I finally decided I could see cars, just not signs, so I took them off completely, figuring that two handed semi-blind driving was safer than one-handed driving. When I wasn't finding Costco, I decided I really needed my glasses so went to put them on again, but one half of them slipped out of my hand and I couldn't find the lens. I wore only one lens, fortunately the one for my "good eye."

I remembered that Costco has an optical department, if only I could get there. I finally got to Costco, miraculously, and tried to grope around to find the missing lens, which I finally did, on the floor of the back seat.

I stumbled into Costco's optometry counter crying "help!" feebly. Of course they had nothing there to help me, but they did have scotch tape and so they taped the glasses together. They didn't fit on my head right and because they didn't set right, my vision correction wasn't quite right, but at least I could see.


(I was also quite a fetching image.) I managed to do $200 worth of shopping, even half blind, and loaded it all in the car, putting the glasses on the front seat because the tape was starting to come apart and the glasses slipped off my nose every time I bent over to pick something up.

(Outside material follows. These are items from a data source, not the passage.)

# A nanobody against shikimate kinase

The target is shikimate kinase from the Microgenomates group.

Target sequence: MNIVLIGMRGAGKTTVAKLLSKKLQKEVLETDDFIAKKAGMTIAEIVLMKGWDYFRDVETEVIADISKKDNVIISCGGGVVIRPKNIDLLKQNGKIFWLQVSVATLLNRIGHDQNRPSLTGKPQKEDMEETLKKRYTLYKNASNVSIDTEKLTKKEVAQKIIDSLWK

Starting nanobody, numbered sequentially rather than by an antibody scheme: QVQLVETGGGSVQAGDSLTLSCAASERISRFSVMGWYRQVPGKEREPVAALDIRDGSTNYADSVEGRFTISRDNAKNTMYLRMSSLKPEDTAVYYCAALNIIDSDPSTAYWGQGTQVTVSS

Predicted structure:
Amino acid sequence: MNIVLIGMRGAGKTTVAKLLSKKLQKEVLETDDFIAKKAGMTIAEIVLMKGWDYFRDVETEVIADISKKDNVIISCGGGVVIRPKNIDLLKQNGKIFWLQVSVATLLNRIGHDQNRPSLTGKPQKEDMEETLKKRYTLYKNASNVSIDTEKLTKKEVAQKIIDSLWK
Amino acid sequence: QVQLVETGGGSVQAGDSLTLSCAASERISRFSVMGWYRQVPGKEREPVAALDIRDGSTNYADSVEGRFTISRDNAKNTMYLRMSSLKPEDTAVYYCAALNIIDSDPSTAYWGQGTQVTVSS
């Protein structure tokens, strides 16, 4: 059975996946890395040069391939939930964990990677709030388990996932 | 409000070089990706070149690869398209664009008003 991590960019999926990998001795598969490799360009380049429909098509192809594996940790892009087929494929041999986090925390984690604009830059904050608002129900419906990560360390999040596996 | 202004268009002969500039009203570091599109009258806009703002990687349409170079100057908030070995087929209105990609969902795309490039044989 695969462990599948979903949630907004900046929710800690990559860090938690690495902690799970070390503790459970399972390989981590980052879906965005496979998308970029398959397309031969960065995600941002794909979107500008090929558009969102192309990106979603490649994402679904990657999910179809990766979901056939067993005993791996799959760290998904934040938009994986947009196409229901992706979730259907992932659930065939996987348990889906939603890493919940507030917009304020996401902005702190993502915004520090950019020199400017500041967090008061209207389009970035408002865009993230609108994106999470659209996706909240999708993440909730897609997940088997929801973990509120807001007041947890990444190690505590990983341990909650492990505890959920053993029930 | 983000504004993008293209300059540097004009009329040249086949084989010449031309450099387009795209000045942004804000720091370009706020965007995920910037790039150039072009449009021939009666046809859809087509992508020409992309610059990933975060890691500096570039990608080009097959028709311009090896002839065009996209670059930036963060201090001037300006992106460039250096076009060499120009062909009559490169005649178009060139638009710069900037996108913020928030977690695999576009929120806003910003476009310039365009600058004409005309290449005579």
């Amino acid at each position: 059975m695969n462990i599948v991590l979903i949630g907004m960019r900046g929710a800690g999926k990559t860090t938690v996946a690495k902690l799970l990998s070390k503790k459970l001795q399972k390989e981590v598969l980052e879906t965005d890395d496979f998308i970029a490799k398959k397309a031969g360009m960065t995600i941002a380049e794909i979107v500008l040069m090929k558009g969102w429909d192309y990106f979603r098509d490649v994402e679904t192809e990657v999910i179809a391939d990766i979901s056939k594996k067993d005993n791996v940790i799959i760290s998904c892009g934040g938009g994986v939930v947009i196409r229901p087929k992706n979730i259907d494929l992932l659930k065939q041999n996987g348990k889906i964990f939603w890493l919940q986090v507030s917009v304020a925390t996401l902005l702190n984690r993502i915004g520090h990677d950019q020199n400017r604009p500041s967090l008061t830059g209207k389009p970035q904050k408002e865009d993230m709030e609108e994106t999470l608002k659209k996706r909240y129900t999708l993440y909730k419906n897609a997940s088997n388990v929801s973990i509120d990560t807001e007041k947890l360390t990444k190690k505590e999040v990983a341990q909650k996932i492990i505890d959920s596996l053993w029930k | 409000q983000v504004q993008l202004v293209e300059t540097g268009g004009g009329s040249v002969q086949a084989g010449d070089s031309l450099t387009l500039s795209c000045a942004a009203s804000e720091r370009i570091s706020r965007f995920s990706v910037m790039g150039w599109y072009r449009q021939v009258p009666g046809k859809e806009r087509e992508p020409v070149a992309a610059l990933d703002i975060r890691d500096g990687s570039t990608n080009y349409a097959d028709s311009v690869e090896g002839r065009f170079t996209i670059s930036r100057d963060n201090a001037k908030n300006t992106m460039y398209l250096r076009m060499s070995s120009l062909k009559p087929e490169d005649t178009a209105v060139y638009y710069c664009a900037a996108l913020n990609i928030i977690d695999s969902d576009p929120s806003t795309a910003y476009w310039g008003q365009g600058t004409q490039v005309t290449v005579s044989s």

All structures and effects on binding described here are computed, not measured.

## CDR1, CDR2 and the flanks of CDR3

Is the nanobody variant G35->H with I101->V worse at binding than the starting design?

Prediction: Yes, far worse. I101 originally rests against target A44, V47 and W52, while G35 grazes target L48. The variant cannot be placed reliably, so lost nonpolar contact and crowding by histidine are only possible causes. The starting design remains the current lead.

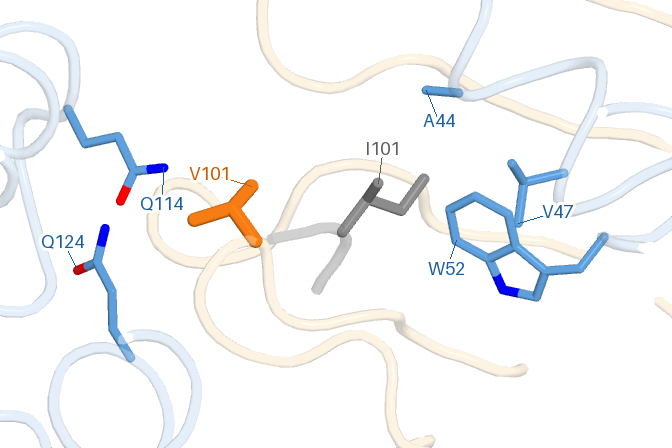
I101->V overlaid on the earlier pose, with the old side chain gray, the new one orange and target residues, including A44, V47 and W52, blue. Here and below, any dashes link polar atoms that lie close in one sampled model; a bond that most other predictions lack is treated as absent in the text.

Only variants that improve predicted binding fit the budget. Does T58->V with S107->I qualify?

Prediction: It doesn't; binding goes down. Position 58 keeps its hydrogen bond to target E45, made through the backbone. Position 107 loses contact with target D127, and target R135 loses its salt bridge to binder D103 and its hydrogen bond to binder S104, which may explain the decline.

I drove directly from Costco to Kaiser, hoping that all the frozen foods and meat would not spoil in the car while I went in to see about my glasses. In the Ophthalmology department, they found out that I am 6 months overdue for an eye exam and they could fit me in two hours from then so I made an appointment.

On my way back to the car to drive home, look for my old glasses and unload the food, I noticed that there was nobody in the lab area and so I decided to pop in for a mammogram, this being October, which is mammogram month, of course. You have very odd conversations when strangers are manhandling your breast tissue like you would knead bread dough.

I drove home, unloaded (most of) the groceries from Costco--at least those which needed to be refrigerated or frozen -- and then got back into the car again to go back to Kaiser for my eye appointment.

The doctor discovered I needed a diabetic retinopathy check too, so he did that, I ordered 2 pairs of glasses (for the first time in my life getting prescription sunglasses, since they can't do transition lenses on my prescription), and came home to collapse.

Fortunately, I have my old glasses, so at least I have something to wear while I'm waiting for my new glasses!

(note the red on the bridge of my nose, which is what you get from wearing glasses held together with scotch tape all day!)